Of course having this leap into the dark coincide with the credit crunch doesn’t inspire masses of confidence, exactly. But then, there’s always some reason not to take a risk, not to put yourself out there: if it wasn’t the crunch then I’m sure I could come up with a dozen other reasons why now isn’t a good time.

On the day I actually went to take possession and load up the tiny unit with a few boxes, I felt such a massive, sweaty resistance. It was as if every fibre of my being was just trying to hold me back, refusing to budge, shouting, ‘NO!’ It didn’t feel like intuition: it felt like fear. Fear of a huge, irrevocable step – a step that might lead to great things, and maybe that was half the trouble. If I’m not an underachiever, a failure, a LUB – then who am I? How will I recognise myself when I look in the mirror? I’ve read a lot of Barbara Sher and I thought I recognised the feeling from some of her books. It wasn’t trying to protect me.
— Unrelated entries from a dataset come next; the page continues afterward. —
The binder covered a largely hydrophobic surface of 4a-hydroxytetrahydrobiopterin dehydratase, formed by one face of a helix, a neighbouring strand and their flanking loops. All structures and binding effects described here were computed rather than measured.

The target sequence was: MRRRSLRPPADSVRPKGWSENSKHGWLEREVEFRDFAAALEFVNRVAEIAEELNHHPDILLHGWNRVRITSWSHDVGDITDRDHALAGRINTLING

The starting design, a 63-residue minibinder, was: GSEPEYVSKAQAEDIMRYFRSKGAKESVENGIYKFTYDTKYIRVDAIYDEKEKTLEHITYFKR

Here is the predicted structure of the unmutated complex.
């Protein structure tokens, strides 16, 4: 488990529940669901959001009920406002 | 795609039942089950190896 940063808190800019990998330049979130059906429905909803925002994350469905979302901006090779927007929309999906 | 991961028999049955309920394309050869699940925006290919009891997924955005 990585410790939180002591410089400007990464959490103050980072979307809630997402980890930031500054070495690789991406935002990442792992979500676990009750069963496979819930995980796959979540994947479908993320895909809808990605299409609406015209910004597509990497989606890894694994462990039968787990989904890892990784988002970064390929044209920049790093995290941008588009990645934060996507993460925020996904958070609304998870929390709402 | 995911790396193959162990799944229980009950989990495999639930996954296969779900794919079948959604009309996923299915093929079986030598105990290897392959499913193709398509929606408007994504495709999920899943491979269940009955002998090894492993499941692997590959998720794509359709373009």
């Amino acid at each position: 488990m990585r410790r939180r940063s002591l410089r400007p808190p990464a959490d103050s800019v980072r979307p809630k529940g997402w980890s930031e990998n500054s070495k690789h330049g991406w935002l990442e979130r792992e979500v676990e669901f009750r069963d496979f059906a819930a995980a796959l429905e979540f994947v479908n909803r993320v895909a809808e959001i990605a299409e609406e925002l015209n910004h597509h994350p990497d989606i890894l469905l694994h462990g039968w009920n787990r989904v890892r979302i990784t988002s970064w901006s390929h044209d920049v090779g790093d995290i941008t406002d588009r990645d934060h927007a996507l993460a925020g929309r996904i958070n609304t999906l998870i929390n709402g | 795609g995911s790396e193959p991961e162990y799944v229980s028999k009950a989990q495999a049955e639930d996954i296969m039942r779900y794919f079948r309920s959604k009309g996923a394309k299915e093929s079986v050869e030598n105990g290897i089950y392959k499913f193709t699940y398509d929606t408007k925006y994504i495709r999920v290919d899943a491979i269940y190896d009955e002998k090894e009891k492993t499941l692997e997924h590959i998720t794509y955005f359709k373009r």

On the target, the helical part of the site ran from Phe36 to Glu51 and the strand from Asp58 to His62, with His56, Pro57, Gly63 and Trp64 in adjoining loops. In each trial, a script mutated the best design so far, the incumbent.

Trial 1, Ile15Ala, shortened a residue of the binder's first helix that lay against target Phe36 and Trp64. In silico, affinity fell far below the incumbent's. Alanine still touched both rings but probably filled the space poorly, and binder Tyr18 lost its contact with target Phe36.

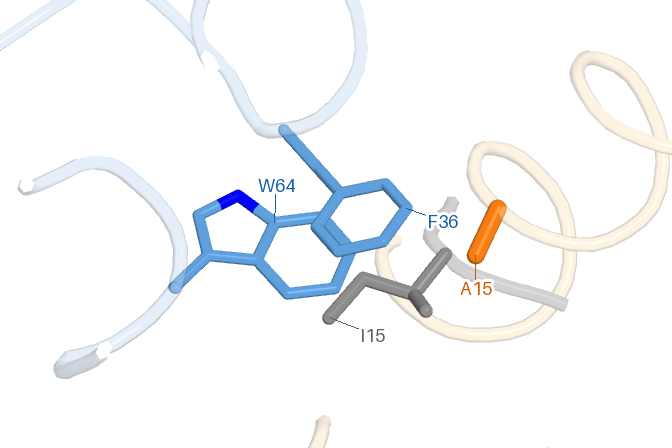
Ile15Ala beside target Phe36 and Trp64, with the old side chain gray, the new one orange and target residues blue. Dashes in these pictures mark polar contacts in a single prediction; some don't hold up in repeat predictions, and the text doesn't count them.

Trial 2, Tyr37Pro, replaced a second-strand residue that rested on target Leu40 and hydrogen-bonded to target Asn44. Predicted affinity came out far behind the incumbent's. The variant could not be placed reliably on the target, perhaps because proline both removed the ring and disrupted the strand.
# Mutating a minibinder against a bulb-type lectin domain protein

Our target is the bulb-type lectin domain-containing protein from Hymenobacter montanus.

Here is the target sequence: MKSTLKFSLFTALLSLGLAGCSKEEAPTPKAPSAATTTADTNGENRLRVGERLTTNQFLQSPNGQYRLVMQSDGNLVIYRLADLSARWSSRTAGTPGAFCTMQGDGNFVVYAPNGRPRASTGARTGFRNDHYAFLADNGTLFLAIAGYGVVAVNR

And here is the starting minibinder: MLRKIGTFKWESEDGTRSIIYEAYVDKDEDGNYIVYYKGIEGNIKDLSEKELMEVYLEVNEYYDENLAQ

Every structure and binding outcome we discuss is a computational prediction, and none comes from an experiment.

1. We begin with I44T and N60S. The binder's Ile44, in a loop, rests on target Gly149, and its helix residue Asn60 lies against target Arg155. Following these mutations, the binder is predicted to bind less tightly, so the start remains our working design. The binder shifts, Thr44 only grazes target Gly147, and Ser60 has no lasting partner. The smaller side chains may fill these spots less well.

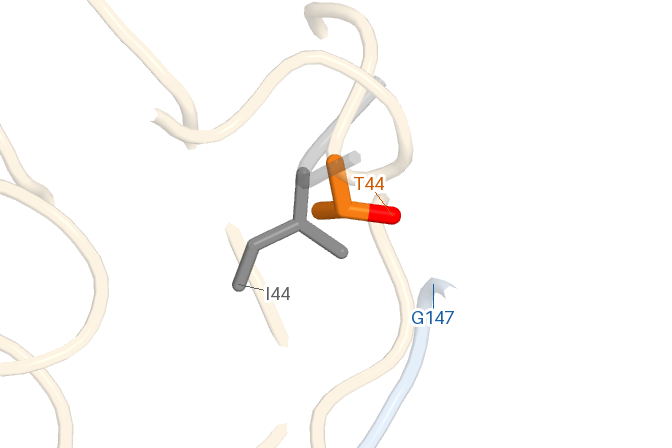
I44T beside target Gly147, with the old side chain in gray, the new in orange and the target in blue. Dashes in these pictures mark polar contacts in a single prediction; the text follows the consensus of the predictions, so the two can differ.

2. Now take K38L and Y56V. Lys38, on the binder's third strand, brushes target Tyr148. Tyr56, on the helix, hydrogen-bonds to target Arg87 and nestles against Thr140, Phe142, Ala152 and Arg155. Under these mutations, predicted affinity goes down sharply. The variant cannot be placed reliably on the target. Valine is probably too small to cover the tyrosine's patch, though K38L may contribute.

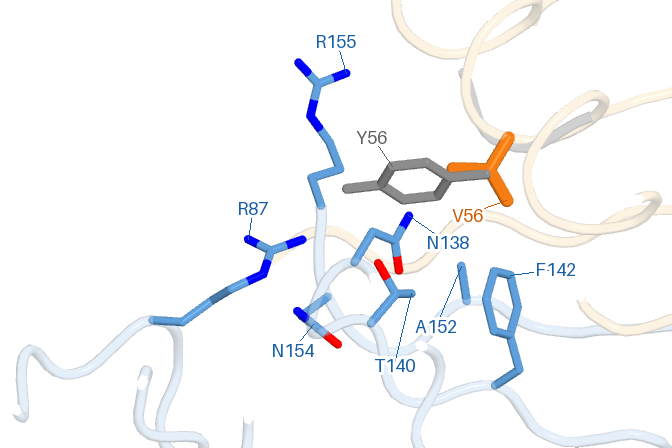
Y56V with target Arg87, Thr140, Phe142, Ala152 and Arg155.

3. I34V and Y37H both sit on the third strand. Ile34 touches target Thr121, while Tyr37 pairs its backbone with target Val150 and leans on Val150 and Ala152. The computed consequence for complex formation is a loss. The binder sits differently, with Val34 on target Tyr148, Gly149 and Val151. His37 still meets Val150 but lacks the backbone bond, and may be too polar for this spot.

It was trying to sabotage me with the desire for safety and familiarity – even though the familiar can be very unsafe indeed.

But I thought of Goethe – or whoever is in fact responsible for that famous quote, the ‘Boldness has genius, and power, and magic in it,’ one – and pushed through the resistance. Just steadily refused to acknowledge that inner voice, and instead chatted and joked with the guy on reception, filled in reams of paperwork, and… committed myself. Maybe they should have given me a complimentary straitjacket.